Dirga menarik nafas dalam, memaksa dirinya untuk bisa menjawab pertanyaan dari seberang sana.
"Saya butuh bantuan, disini ada se-kelompok orang bersenjata, mereka mencoba untuk membunuh adik saya. Mereka sempat menyekapnya, dan melecehkannya."
"Baik, bisa tolong sebutkan dimana kamu sekarang?"
"50 meter, di belakang Halte Cempaka. Jalan gang D."
"Boleh kami tau siapa nama Anda?"
"D-Dirga, Dirgantara," jawab Dirga mulai terbata-bata, ia semakin sulit untuk bernafas sekarang.
"Baik, Dirga. Tadi kamu mengatakan bahwa mereka mencoba untuk membunuh adikmu, apakah kamu tau motifnya melakukan itu?"
"Saya tidak tau jelas, hanya saja orang itu berkali-kali menyinggung tentang dendamnya."
"Oke, berapa umur adikmu? Dan apakah dia perempuan atau laki-laki?"
"Lima belas tahun.
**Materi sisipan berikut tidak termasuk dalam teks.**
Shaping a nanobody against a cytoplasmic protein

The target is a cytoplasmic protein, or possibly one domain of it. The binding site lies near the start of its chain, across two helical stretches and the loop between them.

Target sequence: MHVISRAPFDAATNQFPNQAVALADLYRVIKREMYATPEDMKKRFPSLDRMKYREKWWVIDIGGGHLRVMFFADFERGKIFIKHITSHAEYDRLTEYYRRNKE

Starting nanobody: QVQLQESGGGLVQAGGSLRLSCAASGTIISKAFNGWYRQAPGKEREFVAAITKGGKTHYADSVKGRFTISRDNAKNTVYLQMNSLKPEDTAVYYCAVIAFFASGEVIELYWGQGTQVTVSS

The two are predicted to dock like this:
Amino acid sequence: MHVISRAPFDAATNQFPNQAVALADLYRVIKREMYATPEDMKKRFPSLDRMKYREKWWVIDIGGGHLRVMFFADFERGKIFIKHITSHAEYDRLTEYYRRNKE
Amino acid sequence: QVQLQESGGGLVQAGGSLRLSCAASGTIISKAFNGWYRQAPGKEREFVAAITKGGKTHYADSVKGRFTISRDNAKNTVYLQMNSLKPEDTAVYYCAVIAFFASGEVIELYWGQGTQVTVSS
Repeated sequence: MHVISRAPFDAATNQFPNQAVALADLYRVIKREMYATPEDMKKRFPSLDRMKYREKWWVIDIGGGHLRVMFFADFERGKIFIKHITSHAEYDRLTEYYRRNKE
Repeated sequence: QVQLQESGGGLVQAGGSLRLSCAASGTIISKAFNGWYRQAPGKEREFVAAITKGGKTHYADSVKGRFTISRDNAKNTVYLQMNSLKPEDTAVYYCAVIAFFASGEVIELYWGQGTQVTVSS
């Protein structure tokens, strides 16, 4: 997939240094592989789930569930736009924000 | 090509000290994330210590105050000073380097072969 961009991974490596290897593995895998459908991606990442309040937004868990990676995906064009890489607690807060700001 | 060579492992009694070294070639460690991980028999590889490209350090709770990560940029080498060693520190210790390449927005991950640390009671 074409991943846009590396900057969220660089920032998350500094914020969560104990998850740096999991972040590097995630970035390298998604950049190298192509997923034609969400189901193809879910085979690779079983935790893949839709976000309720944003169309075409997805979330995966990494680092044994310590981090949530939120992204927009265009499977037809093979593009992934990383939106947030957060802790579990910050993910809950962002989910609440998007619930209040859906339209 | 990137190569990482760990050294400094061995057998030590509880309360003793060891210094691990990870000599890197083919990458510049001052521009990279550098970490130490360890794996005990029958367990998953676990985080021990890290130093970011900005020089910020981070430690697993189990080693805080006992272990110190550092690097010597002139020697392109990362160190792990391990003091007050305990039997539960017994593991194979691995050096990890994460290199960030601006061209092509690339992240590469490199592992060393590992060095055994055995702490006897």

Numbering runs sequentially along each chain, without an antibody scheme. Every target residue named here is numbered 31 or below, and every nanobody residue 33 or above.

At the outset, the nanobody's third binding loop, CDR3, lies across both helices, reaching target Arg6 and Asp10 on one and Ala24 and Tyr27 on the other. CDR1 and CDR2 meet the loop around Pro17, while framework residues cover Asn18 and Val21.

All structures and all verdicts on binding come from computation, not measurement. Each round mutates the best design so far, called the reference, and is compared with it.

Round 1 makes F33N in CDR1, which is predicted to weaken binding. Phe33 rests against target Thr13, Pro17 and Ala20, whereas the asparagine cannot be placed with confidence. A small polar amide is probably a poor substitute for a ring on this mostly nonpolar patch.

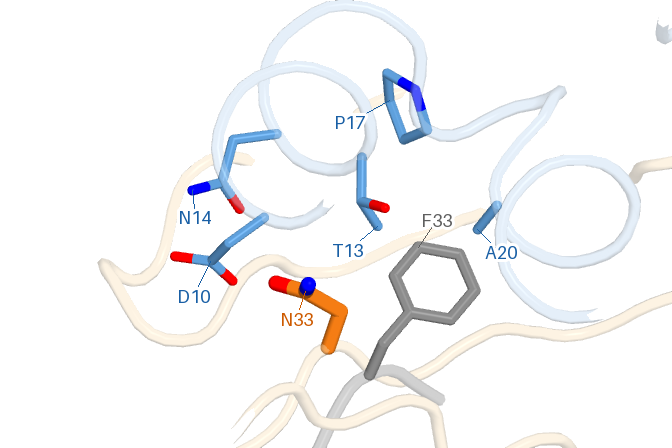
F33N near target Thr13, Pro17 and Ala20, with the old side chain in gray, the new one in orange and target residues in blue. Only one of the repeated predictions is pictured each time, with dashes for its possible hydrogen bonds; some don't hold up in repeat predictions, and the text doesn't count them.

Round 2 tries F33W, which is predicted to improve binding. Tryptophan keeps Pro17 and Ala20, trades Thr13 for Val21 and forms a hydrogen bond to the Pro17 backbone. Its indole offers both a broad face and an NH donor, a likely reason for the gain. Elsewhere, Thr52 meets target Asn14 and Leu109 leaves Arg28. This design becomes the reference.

Dia perempuan."
"Dimana dia sekarang? Apakah dia bersamamu?"
"Tidak. Dia sudah lari lebih dulu. Mungkin sekarang, dia masih berada di sekitaran Halte Cempaka."
"Oke. Apakah kamu kenal siapa pelakunya?"
"Tidak."
"Apakah pelaku masih disana?"
"Tidak. Hanya saja terdapat beberapa anak buahnya yang sudah tidak sadarkan diri."
"Apakah kamu sempat melakukan perlawanan?"
"Ya."
"Baik. Suaramu terdengar sangat lemah, apakah kamu terluka?"
"Sedikit."
"Bertahanlah sebentar, petugas kami sedang menuju kesana, oke?"
"Ya," lirihnya pelan. Itu mungkin menjadi jawaban terakhir yang bisa Dirga berikan. Ia benar-benar kehabisan tenaganya sekarang. Tangannya terkulai lemas hingga ponsel yang tadinya digenggamnya langsung jatuh menyentuh lantai.
"Kamu terluka dibagian mana?"
"Halo?"
"Apakah kamu masih disana? Kamu baik-baik saja?"
"Halo?"
Samar-samar, Dirga masih bisa mendengar suara operator yang terus memanggilnya. Namun, berselang beberapa menit kemudian, matanya terpejam erat. Dirga kehilangan kesadarannya pada saat itu.